Curly-Coated Retriever Dogs
Breed Rating (2 Reviews)
The Curly-Coated Retriever, or Curly, dates back to England in the late 1700's and was used in bird hunting and water fowl retrieval. It probably descends from the Irish Water Spaniel and later further crosses with the Poodle to produce an excellent water dog, with tight curls that repel water and prevent it being caught in under growth. It was one of the first breeds to be shown in England.

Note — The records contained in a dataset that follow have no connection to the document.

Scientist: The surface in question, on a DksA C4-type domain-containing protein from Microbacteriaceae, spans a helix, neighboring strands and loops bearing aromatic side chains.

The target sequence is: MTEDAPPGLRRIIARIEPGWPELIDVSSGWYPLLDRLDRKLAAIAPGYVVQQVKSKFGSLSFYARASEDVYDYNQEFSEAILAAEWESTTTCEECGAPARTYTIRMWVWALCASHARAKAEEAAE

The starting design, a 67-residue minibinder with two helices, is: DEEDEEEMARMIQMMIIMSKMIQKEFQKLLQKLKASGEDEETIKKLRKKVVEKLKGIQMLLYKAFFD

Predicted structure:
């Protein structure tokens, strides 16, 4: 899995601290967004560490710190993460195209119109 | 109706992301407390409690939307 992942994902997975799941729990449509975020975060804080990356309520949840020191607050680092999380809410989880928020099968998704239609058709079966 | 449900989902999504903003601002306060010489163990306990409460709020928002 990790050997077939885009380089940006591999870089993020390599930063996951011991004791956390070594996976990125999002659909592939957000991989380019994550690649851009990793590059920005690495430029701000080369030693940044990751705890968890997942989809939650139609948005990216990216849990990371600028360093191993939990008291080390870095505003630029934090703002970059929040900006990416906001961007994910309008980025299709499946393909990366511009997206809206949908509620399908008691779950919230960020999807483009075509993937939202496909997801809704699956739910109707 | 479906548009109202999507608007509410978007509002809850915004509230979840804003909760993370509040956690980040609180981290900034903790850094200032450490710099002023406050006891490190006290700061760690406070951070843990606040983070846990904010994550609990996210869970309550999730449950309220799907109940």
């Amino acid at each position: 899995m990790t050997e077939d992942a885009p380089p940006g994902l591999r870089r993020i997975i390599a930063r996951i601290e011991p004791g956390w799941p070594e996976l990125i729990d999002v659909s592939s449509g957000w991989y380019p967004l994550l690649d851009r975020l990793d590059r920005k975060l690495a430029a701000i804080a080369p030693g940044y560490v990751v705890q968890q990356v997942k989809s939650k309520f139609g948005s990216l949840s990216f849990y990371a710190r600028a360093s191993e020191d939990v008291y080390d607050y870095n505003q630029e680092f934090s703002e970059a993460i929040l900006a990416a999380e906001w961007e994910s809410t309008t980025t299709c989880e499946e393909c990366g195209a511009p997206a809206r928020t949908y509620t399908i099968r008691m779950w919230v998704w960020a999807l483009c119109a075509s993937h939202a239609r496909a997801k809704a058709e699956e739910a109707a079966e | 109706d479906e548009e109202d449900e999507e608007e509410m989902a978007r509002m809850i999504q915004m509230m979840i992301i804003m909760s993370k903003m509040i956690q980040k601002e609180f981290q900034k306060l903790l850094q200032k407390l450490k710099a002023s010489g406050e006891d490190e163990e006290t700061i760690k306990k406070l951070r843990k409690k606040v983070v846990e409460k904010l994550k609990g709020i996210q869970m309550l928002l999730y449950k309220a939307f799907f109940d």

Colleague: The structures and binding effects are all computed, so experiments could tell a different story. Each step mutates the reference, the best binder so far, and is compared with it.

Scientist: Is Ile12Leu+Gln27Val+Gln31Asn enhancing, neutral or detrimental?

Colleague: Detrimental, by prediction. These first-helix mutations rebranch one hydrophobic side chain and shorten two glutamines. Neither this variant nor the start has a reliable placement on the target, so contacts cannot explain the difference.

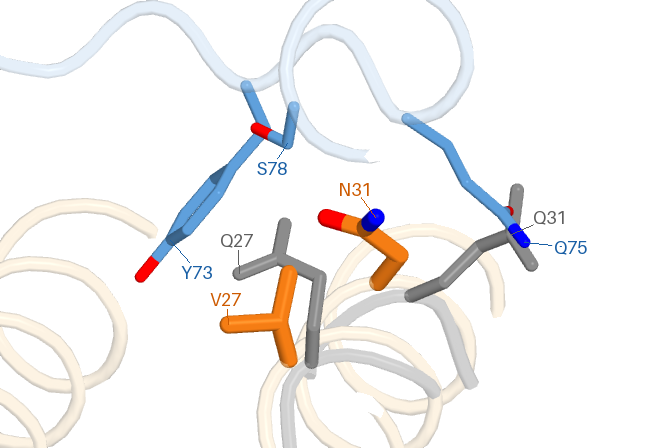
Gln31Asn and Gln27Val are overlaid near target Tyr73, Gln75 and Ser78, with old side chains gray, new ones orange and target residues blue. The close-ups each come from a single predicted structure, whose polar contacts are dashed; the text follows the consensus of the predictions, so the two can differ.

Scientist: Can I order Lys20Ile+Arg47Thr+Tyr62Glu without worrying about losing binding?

The Curly is a fun loving, exuberant dog, that enjoys family life. They make wonderful pets and are good around children. Often reserved with strangers, but rarely aggressive. They have a decent low bark, but rarely use it. Curlies are devoted to their family and benefit from early socialisation around people and other dogs to prevent future problems. They are quite slow to mature, acting like big daft puppies for the first couple of years, but are gentle and loving and will be happy to please you. They are intelligent dogs who get easily bored. As a working 'gun dog' breed they do need a function. If you are unable to 'work' with them in the field, then lots of play time is needed to prevent them becoming destructive. Agility, and retrieval competitions are a good way to expel their masses of energy. Recall is usually good once they have grown out of the puppy stage. They have a huge appetite for walks and masses of energy, so a long daily walk is needed to tire them out. Once walked, they will happily relax in the home and are undemanding. They make ideal pets for an outdoor-orientated person, as they have endurance and want to be with you all day. Curlies like to swim and be around water. Throwing a toy into the water for them to fetch will provide hours of fun for a Curly. Training needs to be calm, yet firm. They get bored easily with repetitive commands, so best to change tactics often. They are quite clever at picking things up, so you can train relatively quickly.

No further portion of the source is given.